TLDR: In this article, the sparsity of neuron activations in CNNs is exploited to accelerate the computation and reduce memory requirements for low-power and low-latency application scenarios.

Abstract: Convolutional neural networks (CNNs) have become the dominant neural network architecture for solving many state-of-the-art (SOA) visual processing tasks. Even though graphical processing units are most often used in training and deploying CNNs, their power efficiency is less than 10 GOp/s/W for single-frame runtime inference. We propose a flexible and efficient CNN accelerator architecture called NullHop that implements SOA CNNs useful for low-power and low-latency application scenarios. NullHop exploits the sparsity of neuron activations in CNNs to accelerate the computation and reduce memory requirements. The flexible architecture allows high utilization of available computing resources across kernel sizes ranging from $1\times 1$ to $7\times 7$ . NullHop can process up to 128 input and 128 output feature maps per layer in a single pass. We implemented the proposed architecture on a Xilinx Zynq field-programmable gate array (FPGA) platform and presented the results showing how our implementation reduces external memory transfers and compute time in five different CNNs ranging from small ones up to the widely known large VGG16 and VGG19 CNNs.

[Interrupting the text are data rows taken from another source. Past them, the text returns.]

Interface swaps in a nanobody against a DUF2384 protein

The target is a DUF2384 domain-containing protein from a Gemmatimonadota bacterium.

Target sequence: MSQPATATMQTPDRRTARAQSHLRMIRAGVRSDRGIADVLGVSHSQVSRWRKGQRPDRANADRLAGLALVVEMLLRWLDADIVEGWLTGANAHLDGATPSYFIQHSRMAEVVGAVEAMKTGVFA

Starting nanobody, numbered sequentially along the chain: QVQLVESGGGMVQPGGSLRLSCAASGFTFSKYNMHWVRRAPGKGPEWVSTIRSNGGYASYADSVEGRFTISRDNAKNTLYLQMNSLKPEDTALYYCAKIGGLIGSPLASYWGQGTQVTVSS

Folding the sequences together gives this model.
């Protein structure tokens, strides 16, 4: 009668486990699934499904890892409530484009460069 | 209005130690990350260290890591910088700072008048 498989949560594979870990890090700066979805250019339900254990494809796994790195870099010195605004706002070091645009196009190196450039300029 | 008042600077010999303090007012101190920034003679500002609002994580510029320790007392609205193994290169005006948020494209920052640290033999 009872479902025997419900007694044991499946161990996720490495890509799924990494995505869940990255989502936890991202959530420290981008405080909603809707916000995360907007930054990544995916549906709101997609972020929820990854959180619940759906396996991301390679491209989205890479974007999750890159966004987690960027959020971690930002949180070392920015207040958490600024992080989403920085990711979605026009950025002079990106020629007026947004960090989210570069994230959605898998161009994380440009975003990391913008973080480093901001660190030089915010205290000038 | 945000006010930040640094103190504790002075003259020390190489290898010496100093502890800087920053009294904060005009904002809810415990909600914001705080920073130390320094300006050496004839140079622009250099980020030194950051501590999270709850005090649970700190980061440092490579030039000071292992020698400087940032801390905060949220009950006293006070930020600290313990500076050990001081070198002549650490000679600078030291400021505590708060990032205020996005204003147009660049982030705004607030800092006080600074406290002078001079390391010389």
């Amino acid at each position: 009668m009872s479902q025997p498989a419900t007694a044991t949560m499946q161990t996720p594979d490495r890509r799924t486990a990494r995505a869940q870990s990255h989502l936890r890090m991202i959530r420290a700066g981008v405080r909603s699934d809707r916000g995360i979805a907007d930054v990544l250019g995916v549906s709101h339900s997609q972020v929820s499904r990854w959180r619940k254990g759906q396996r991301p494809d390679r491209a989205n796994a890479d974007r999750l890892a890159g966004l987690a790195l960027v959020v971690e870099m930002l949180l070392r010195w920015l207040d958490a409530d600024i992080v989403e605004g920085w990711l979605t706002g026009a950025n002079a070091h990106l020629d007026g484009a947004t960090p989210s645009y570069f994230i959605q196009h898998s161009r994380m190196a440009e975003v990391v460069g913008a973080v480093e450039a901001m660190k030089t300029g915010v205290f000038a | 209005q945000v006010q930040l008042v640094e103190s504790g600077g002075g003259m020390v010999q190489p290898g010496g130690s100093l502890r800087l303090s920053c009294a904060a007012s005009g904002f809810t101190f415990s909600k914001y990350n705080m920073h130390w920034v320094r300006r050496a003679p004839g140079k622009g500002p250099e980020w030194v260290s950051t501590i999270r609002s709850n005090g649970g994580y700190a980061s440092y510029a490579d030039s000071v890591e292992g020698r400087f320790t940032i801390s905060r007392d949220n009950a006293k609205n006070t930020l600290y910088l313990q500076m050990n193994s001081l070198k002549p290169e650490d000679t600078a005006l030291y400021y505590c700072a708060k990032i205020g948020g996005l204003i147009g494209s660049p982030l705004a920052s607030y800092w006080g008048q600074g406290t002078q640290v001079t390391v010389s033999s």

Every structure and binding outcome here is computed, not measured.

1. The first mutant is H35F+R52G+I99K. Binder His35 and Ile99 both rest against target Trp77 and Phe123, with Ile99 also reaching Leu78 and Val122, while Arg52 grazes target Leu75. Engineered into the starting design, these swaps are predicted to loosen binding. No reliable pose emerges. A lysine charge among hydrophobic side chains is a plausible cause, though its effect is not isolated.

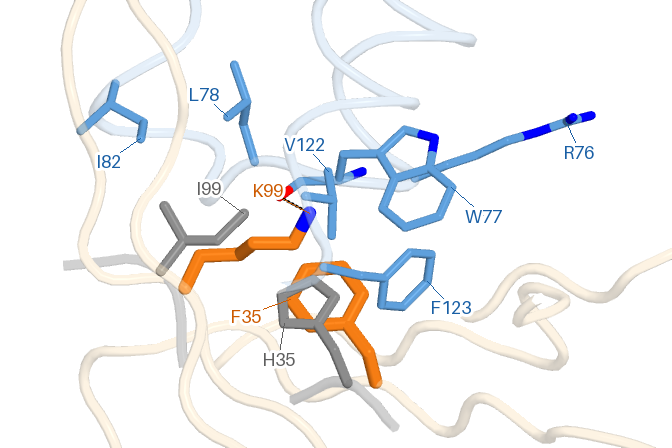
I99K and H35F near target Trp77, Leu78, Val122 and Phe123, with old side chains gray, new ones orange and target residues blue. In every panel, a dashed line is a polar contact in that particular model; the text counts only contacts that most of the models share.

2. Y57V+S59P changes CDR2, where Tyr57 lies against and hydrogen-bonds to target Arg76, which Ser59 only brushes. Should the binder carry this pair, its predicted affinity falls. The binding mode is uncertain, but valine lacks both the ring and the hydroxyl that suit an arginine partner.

Postsynthesis simulations using Mentor Modelsim in a 28-nm process with a clock frequency of 500 MHz show that the VGG19 network achieves over 450 GOp/s. By exploiting sparsity, NullHop achieves an efficiency of 368%, maintains over 98% utilization of the multiply–accumulate units, and achieves a power efficiency of over 3 TOp/s/W in a core area of 6.3 mm2. As further proof of NullHop’s usability, we interfaced its FPGA implementation with a neuromorphic event camera for real-time interactive demonstrations.